**DATA FOR ANALYSIS**
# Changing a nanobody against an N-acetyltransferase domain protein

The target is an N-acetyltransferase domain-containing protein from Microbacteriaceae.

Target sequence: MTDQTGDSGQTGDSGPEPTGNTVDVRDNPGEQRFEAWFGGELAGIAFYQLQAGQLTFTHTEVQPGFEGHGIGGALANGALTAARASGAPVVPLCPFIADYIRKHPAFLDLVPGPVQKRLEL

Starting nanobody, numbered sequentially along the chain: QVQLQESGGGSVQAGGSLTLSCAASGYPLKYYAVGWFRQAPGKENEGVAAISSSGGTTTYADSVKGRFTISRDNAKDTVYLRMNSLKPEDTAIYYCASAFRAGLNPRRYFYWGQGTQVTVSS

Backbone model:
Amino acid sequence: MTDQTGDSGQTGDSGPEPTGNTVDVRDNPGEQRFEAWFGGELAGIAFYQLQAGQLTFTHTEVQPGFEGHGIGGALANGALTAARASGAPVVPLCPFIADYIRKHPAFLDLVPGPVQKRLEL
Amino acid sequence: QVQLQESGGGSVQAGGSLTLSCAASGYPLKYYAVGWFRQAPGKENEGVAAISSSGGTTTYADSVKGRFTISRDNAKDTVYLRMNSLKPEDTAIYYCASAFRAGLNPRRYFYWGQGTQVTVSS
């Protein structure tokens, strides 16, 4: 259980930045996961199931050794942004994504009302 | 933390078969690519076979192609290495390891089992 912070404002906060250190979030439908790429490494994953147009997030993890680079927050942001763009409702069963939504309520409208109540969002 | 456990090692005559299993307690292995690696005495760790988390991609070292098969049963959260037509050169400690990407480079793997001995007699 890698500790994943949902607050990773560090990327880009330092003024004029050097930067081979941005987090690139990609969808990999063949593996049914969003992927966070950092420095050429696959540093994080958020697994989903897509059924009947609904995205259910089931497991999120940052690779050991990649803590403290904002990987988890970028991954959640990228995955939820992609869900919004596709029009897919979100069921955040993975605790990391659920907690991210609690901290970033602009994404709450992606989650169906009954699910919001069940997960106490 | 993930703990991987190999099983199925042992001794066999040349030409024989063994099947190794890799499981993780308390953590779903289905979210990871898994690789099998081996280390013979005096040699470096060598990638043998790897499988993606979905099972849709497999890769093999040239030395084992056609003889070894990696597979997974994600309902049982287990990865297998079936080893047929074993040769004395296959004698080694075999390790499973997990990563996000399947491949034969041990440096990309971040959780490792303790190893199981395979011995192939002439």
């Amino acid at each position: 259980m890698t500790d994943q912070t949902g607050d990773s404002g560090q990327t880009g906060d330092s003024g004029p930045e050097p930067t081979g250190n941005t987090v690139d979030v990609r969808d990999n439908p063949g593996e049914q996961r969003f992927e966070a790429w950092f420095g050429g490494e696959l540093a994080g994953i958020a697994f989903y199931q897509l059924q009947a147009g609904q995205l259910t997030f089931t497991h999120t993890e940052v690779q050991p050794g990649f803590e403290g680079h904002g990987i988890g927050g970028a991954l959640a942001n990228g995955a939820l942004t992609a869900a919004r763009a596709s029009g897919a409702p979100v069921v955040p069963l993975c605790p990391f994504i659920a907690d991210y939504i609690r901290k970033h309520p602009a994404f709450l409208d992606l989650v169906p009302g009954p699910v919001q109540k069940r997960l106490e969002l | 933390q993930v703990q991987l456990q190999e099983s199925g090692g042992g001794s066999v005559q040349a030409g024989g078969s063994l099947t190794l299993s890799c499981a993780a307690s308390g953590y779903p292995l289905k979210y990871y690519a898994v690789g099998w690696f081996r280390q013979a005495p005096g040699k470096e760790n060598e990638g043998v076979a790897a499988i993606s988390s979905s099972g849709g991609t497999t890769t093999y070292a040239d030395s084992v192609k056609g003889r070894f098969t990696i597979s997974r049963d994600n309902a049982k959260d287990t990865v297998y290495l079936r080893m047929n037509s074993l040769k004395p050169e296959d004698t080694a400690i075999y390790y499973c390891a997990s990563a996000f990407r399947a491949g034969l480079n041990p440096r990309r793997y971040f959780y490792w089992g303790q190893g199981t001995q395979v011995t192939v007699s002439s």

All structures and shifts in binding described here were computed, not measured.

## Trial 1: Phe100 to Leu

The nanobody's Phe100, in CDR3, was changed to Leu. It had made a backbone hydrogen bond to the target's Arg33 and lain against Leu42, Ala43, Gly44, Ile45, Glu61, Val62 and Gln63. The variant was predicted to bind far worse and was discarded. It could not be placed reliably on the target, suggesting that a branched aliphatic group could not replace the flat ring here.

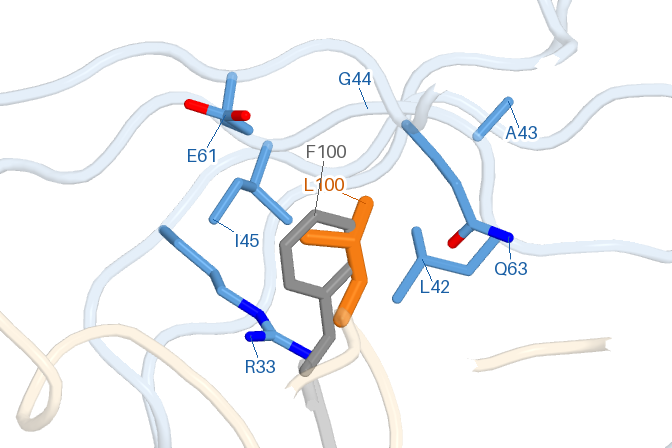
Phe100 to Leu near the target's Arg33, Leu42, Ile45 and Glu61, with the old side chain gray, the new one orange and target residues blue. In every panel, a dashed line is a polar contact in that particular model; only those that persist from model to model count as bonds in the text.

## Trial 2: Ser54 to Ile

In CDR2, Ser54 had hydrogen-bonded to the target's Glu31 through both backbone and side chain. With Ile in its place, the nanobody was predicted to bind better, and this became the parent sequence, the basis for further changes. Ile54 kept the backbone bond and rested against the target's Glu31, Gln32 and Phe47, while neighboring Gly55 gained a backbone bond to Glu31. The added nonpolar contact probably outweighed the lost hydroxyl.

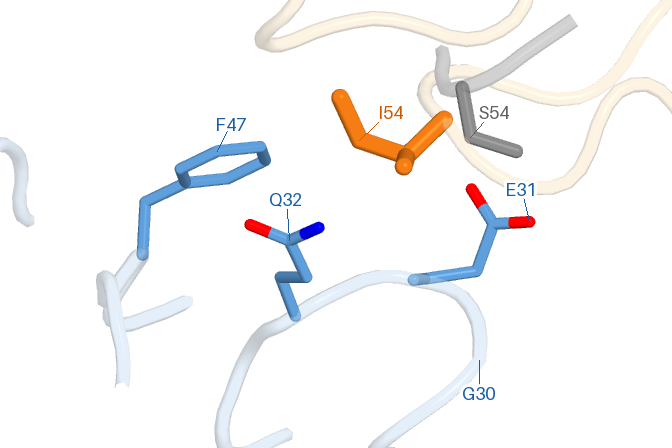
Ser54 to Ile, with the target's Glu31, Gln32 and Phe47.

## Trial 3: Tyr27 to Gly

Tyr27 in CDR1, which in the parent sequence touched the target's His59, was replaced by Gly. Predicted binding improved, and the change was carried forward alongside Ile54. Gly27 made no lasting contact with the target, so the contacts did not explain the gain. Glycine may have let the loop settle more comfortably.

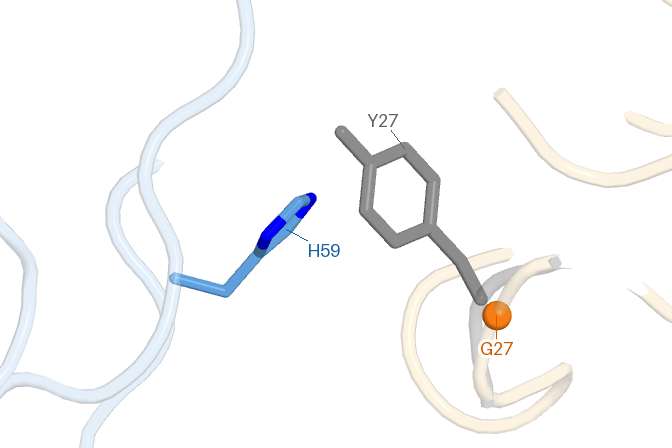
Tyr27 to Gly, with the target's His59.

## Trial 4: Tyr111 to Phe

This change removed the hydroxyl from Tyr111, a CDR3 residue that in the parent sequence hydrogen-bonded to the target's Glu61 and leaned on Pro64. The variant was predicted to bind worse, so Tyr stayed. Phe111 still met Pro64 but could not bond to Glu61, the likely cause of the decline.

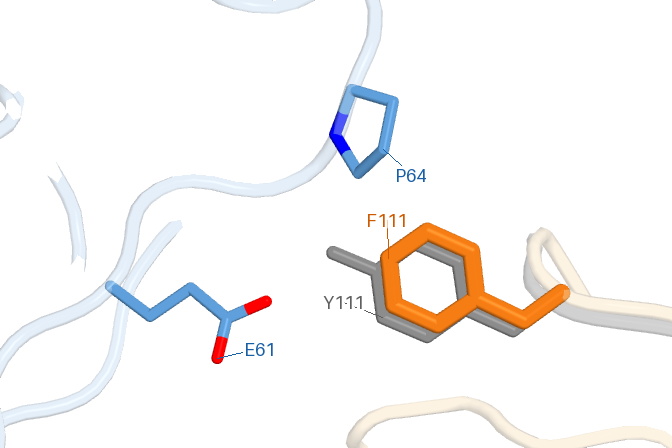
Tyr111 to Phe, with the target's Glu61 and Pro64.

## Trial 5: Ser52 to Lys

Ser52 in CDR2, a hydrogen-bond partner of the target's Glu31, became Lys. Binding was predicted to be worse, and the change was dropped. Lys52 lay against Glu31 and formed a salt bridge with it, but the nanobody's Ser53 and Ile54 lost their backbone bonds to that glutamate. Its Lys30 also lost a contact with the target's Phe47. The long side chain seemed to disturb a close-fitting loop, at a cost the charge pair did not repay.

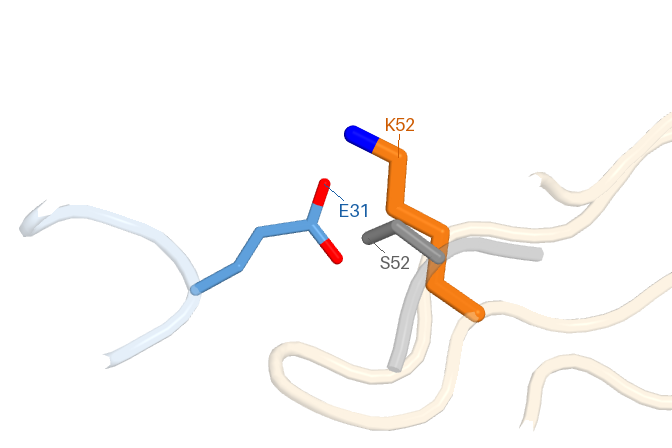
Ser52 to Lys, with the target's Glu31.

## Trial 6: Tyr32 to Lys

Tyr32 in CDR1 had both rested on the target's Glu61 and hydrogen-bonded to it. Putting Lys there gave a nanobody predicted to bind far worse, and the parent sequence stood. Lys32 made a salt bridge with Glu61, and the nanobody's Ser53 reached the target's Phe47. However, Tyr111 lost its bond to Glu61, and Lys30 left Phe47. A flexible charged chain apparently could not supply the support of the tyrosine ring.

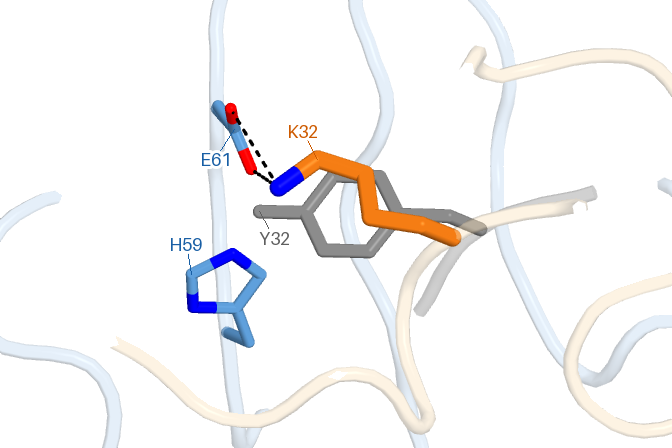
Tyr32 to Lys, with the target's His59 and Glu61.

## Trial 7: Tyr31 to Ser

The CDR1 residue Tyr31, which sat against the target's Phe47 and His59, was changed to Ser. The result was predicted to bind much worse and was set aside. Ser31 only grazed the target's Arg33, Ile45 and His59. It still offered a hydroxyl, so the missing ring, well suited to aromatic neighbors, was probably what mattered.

**TASK GOAL**
Write out exactly the lines above between the one with "## Trial 1: Phe100 to Leu" and the one with "Tyr27 in CDR1, which", inclusive, with pictures left out.

**YOUR RESPONSE**
## Trial 1: Phe100 to Leu

The nanobody's Phe100, in CDR3, was changed to Leu. It had made a backbone hydrogen bond to the target's Arg33 and lain against Leu42, Ala43, Gly44, Ile45, Glu61, Val62 and Gln63. The variant was predicted to bind far worse and was discarded. It could not be placed reliably on the target, suggesting that a branched aliphatic group could not replace the flat ring here.

Phe100 to Leu near the target's Arg33, Leu42, Ile45 and Glu61, with the old side chain gray, the new one orange and target residues blue. In every panel, a dashed line is a polar contact in that particular model; only those that persist from model to model count as bonds in the text.

## Trial 2: Ser54 to Ile

In CDR2, Ser54 had hydrogen-bonded to the target's Glu31 through both backbone and side chain. With Ile in its place, the nanobody was predicted to bind better, and this became the parent sequence, the basis for further changes. Ile54 kept the backbone bond and rested against the target's Glu31, Gln32 and Phe47, while neighboring Gly55 gained a backbone bond to Glu31. The added nonpolar contact probably outweighed the lost hydroxyl.

Ser54 to Ile, with the target's Glu31, Gln32 and Phe47.

## Trial 3: Tyr27 to Gly

Tyr27 in CDR1, which in the parent sequence touched the target's His59, was replaced by Gly. Predicted binding improved, and the change was carried forward alongside Ile54. Gly27 made no lasting contact with the target, so the contacts did not explain the gain. Glycine may have let the loop settle more comfortably.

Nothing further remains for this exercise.